AIM OF THE TASK » The answer should reproduce every entry exactly and contain no images.

____ RECORDED INFORMATION

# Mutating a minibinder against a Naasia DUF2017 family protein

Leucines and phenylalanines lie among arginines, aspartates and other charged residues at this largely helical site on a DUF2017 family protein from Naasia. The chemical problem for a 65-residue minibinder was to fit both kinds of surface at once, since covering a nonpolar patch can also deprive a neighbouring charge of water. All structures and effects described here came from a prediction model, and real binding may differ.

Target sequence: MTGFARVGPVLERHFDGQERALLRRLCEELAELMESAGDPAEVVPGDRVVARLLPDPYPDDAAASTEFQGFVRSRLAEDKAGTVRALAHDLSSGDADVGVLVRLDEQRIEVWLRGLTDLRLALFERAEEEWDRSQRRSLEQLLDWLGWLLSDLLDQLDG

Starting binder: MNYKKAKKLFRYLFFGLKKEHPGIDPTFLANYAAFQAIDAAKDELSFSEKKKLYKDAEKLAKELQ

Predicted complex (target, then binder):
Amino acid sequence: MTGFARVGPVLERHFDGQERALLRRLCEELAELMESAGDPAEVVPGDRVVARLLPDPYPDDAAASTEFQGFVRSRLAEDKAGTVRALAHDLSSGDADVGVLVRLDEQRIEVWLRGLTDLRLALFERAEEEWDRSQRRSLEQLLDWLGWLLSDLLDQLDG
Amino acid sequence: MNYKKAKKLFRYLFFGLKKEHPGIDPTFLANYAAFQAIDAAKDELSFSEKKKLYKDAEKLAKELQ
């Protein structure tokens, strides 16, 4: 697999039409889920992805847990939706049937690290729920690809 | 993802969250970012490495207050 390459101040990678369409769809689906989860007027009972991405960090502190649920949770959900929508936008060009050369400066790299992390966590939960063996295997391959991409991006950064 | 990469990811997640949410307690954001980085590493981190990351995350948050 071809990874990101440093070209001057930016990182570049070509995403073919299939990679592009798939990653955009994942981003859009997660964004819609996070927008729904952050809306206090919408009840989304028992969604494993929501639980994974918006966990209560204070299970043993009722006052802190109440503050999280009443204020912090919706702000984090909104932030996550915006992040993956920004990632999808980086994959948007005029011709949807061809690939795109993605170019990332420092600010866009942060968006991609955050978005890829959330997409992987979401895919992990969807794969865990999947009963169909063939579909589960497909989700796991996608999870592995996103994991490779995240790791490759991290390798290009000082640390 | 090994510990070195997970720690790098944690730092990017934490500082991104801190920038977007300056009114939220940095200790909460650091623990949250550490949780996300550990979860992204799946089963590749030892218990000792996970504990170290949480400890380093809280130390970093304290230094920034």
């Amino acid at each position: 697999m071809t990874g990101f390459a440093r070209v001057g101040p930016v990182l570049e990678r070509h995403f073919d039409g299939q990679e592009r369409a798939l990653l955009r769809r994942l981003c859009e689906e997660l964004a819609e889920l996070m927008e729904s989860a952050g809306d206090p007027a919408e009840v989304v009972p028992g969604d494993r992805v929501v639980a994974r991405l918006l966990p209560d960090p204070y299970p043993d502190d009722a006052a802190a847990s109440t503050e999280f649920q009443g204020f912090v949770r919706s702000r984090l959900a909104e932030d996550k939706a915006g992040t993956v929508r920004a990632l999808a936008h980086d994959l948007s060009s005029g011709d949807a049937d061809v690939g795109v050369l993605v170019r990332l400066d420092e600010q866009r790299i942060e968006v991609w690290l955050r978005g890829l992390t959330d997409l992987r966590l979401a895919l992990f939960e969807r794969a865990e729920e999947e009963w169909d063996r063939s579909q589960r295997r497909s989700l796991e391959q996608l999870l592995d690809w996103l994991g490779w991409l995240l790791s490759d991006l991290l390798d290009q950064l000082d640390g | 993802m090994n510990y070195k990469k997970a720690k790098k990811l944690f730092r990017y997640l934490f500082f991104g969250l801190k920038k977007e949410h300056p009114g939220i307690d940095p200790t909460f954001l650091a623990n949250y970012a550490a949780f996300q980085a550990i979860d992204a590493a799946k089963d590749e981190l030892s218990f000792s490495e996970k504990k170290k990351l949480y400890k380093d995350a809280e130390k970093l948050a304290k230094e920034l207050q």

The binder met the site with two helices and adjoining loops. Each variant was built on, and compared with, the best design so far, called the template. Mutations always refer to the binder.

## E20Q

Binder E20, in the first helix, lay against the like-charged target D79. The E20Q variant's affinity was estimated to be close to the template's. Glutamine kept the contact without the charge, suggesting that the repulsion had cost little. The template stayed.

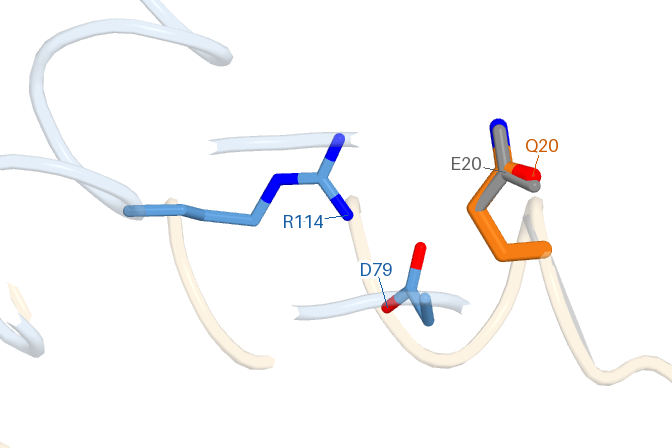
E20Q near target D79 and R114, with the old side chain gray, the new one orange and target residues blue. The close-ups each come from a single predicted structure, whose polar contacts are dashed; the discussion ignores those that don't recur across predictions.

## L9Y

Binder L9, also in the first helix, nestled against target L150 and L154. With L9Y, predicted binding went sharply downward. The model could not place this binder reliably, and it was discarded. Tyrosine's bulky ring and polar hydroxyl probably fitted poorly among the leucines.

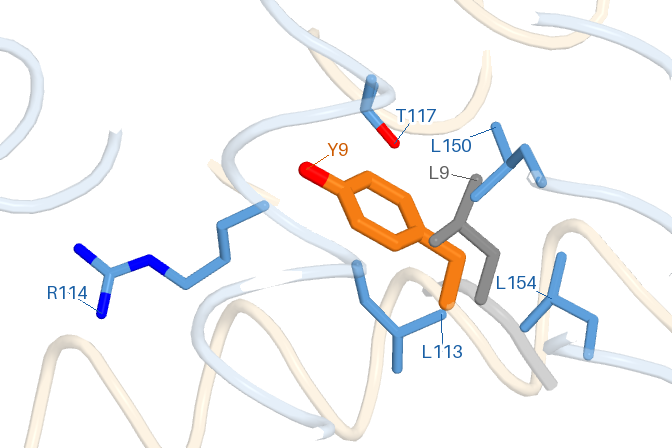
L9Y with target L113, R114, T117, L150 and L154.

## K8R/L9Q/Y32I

________

ANSWER TO THE EXERCISE »
# Mutating a minibinder against a Naasia DUF2017 family protein

Leucines and phenylalanines lie among arginines, aspartates and other charged residues at this largely helical site on a DUF2017 family protein from Naasia. The chemical problem for a 65-residue minibinder was to fit both kinds of surface at once, since covering a nonpolar patch can also deprive a neighbouring charge of water. All structures and effects described here came from a prediction model, and real binding may differ.

Target sequence: MTGFARVGPVLERHFDGQERALLRRLCEELAELMESAGDPAEVVPGDRVVARLLPDPYPDDAAASTEFQGFVRSRLAEDKAGTVRALAHDLSSGDADVGVLVRLDEQRIEVWLRGLTDLRLALFERAEEEWDRSQRRSLEQLLDWLGWLLSDLLDQLDG

Starting binder: MNYKKAKKLFRYLFFGLKKEHPGIDPTFLANYAAFQAIDAAKDELSFSEKKKLYKDAEKLAKELQ

Predicted complex (target, then binder):
Amino acid sequence: MTGFARVGPVLERHFDGQERALLRRLCEELAELMESAGDPAEVVPGDRVVARLLPDPYPDDAAASTEFQGFVRSRLAEDKAGTVRALAHDLSSGDADVGVLVRLDEQRIEVWLRGLTDLRLALFERAEEEWDRSQRRSLEQLLDWLGWLLSDLLDQLDG
Amino acid sequence: MNYKKAKKLFRYLFFGLKKEHPGIDPTFLANYAAFQAIDAAKDELSFSEKKKLYKDAEKLAKELQ
């Protein structure tokens, strides 16, 4: 697999039409889920992805847990939706049937690290729920690809 | 993802969250970012490495207050 390459101040990678369409769809689906989860007027009972991405960090502190649920949770959900929508936008060009050369400066790299992390966590939960063996295997391959991409991006950064 | 990469990811997640949410307690954001980085590493981190990351995350948050 071809990874990101440093070209001057930016990182570049070509995403073919299939990679592009798939990653955009994942981003859009997660964004819609996070927008729904952050809306206090919408009840989304028992969604494993929501639980994974918006966990209560204070299970043993009722006052802190109440503050999280009443204020912090919706702000984090909104932030996550915006992040993956920004990632999808980086994959948007005029011709949807061809690939795109993605170019990332420092600010866009942060968006991609955050978005890829959330997409992987979401895919992990969807794969865990999947009963169909063939579909589960497909989700796991996608999870592995996103994991490779995240790791490759991290390798290009000082640390 | 090994510990070195997970720690790098944690730092990017934490500082991104801190920038977007300056009114939220940095200790909460650091623990949250550490949780996300550990979860992204799946089963590749030892218990000792996970504990170290949480400890380093809280130390970093304290230094920034």
């Amino acid at each position: 697999m071809t990874g990101f390459a440093r070209v001057g101040p930016v990182l570049e990678r070509h995403f073919d039409g299939q990679e592009r369409a798939l990653l955009r769809r994942l981003c859009e689906e997660l964004a819609e889920l996070m927008e729904s989860a952050g809306d206090p007027a919408e009840v989304v009972p028992g969604d494993r992805v929501v639980a994974r991405l918006l966990p209560d960090p204070y299970p043993d502190d009722a006052a802190a847990s109440t503050e999280f649920q009443g204020f912090v949770r919706s702000r984090l959900a909104e932030d996550k939706a915006g992040t993956v929508r920004a990632l999808a936008h980086d994959l948007s060009s005029g011709d949807a049937d061809v690939g795109v050369l993605v170019r990332l400066d420092e600010q866009r790299i942060e968006v991609w690290l955050r978005g890829l992390t959330d997409l992987r966590l979401a895919l992990f939960e969807r794969a865990e729920e999947e009963w169909d063996r063939s579909q589960r295997r497909s989700l796991e391959q996608l999870l592995d690809w996103l994991g490779w991409l995240l790791s490759d991006l991290l390798d290009q950064l000082d640390g | 993802m090994n510990y070195k990469k997970a720690k790098k990811l944690f730092r990017y997640l934490f500082f991104g969250l801190k920038k977007e949410h300056p009114g939220i307690d940095p200790t909460f954001l650091a623990n949250y970012a550490a949780f996300q980085a550990i979860d992204a590493a799946k089963d590749e981190l030892s218990f000792s490495e996970k504990k170290k990351l949480y400890k380093d995350a809280e130390k970093l948050a304290k230094e920034l207050q």

The binder met the site with two helices and adjoining loops. Each variant was built on, and compared with, the best design so far, called the template. Mutations always refer to the binder.

## E20Q

Binder E20, in the first helix, lay against the like-charged target D79. The E20Q variant's affinity was estimated to be close to the template's. Glutamine kept the contact without the charge, suggesting that the repulsion had cost little. The template stayed.

E20Q near target D79 and R114, with the old side chain gray, the new one orange and target residues blue. The close-ups each come from a single predicted structure, whose polar contacts are dashed; the discussion ignores those that don't recur across predictions.

## L9Y

Binder L9, also in the first helix, nestled against target L150 and L154. With L9Y, predicted binding went sharply downward. The model could not place this binder reliably, and it was discarded. Tyrosine's bulky ring and polar hydroxyl probably fitted poorly among the leucines.

L9Y with target L113, R114, T117, L150 and L154.

## K8R/L9Q/Y32I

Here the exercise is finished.